(Extracted data entries)
§
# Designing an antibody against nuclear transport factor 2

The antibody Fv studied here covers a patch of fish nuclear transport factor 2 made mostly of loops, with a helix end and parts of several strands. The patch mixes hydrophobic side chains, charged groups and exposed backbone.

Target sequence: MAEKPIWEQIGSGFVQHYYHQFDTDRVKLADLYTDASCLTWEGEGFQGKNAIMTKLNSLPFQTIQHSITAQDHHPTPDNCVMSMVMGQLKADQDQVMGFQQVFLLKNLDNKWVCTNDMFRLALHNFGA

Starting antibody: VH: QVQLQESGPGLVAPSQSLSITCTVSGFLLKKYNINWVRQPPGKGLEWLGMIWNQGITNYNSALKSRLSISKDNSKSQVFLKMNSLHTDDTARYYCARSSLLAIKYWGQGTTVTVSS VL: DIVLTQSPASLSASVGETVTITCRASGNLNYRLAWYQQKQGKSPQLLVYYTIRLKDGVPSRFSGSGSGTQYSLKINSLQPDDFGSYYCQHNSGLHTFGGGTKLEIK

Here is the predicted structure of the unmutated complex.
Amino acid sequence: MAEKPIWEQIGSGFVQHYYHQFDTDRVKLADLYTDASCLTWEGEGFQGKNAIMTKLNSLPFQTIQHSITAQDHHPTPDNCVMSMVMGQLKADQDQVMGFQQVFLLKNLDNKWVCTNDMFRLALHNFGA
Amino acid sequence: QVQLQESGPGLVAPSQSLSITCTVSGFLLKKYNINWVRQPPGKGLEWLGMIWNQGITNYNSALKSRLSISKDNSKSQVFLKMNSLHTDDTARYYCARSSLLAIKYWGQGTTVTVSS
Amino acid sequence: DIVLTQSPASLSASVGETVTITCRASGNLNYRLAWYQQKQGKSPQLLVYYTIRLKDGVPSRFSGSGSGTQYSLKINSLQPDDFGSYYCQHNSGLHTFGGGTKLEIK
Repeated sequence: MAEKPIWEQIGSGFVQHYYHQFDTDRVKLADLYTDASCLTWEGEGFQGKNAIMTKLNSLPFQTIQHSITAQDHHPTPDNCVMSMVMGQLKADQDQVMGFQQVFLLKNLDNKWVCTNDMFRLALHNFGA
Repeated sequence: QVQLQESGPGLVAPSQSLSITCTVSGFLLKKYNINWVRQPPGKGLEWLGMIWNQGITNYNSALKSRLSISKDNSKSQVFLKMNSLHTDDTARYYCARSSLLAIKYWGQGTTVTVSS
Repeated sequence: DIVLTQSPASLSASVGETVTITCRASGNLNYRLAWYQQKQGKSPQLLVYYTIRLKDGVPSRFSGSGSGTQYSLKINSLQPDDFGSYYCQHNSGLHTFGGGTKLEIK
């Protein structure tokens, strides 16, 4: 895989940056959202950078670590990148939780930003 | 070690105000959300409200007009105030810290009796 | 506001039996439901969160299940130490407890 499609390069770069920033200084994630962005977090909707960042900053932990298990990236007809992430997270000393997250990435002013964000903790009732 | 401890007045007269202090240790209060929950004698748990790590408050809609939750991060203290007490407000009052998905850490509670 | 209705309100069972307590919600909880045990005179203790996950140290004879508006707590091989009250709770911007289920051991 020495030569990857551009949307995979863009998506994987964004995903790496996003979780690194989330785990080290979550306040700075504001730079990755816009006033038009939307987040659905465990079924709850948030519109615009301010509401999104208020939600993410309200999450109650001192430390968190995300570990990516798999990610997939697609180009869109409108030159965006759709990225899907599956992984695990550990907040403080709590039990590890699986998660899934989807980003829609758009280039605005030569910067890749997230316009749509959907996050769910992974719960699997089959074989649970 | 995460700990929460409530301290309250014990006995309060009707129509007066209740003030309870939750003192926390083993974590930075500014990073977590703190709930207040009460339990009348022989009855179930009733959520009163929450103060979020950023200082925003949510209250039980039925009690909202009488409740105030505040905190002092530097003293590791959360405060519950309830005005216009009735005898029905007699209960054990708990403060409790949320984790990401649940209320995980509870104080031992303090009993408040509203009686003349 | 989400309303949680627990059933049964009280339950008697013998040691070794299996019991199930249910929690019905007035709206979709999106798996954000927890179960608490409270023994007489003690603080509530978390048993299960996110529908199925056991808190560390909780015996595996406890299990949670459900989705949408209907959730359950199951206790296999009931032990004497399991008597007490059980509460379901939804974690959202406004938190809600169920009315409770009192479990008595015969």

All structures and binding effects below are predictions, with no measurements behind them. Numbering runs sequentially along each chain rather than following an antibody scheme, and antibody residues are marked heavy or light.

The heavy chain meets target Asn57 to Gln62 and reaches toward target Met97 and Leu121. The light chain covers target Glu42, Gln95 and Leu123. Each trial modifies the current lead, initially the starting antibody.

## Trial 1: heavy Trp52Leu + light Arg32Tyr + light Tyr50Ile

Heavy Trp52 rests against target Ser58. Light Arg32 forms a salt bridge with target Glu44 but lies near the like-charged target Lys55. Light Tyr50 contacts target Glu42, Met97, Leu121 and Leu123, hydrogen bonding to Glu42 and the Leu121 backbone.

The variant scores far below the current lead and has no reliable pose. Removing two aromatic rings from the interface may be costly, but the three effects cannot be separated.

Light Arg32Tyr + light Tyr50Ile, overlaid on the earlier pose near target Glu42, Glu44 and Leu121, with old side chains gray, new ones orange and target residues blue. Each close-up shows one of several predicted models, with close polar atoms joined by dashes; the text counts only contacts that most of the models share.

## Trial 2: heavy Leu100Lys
§
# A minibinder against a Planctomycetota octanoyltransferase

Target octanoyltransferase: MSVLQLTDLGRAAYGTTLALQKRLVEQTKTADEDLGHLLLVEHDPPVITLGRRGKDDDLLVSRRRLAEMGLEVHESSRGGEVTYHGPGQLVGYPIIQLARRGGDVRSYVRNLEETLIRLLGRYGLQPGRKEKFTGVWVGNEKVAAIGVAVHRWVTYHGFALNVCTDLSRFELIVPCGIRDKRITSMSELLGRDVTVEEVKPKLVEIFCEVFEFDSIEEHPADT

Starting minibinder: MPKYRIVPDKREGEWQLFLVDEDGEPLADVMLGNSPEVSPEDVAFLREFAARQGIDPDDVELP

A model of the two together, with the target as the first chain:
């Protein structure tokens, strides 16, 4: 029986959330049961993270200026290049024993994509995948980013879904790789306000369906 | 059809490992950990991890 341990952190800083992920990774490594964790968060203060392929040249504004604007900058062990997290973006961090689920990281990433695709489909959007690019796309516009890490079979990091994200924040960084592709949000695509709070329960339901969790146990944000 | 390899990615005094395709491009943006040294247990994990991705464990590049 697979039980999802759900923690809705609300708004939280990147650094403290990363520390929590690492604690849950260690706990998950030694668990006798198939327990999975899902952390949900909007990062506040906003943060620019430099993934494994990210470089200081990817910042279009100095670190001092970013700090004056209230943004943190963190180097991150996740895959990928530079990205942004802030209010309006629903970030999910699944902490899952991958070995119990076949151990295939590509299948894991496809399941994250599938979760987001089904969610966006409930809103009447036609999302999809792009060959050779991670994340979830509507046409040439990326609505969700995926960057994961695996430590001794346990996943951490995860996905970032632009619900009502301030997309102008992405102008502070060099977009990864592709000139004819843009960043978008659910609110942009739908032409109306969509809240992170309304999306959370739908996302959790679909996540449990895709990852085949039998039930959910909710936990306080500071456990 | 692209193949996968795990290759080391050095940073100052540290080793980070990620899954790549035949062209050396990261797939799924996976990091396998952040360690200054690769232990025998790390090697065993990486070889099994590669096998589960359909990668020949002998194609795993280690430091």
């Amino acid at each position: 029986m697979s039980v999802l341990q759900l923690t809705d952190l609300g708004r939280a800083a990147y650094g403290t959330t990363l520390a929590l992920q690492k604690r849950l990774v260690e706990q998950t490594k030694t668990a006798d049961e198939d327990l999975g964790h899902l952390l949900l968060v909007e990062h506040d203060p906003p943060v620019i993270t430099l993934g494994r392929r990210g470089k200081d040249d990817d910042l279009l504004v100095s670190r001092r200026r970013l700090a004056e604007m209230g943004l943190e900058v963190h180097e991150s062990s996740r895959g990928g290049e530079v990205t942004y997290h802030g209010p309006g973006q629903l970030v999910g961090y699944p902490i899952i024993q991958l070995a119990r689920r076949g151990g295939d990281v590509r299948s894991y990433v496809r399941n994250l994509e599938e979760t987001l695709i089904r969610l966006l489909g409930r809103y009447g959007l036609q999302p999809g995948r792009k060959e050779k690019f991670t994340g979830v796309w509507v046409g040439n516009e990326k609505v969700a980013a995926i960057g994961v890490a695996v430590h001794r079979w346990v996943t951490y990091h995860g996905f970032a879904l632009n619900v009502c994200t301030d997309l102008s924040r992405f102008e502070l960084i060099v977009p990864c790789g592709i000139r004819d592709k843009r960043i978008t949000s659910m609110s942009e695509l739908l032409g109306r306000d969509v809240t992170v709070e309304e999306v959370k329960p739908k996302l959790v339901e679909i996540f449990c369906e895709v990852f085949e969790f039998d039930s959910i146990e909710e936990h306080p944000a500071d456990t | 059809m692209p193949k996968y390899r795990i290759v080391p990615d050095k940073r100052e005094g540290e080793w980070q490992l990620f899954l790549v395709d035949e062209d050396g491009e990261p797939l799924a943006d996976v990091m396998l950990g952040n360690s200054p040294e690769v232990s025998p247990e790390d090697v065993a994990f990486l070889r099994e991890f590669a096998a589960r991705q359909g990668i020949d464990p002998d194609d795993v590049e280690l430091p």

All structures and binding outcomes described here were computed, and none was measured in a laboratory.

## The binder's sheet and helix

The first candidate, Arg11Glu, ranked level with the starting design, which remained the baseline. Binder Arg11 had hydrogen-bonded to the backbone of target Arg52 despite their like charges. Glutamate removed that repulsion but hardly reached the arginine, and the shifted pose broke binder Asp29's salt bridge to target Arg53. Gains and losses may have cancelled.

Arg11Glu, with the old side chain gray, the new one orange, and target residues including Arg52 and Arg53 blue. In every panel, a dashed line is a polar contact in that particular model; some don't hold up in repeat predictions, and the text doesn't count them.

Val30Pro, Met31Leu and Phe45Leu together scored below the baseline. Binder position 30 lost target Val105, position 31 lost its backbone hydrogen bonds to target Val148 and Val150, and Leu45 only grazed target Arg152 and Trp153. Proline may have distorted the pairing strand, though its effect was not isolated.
§
*Directions for this task*: Look through the entries above and report each line where the string "helix" occurs.

*Answer for this exercise*:
The antibody Fv studied here covers a patch of fish nuclear transport factor 2 made mostly of loops, with a helix end and parts of several strands. The patch mixes hydrophobic side chains, charged groups and exposed backbone.
## The binder's sheet and helix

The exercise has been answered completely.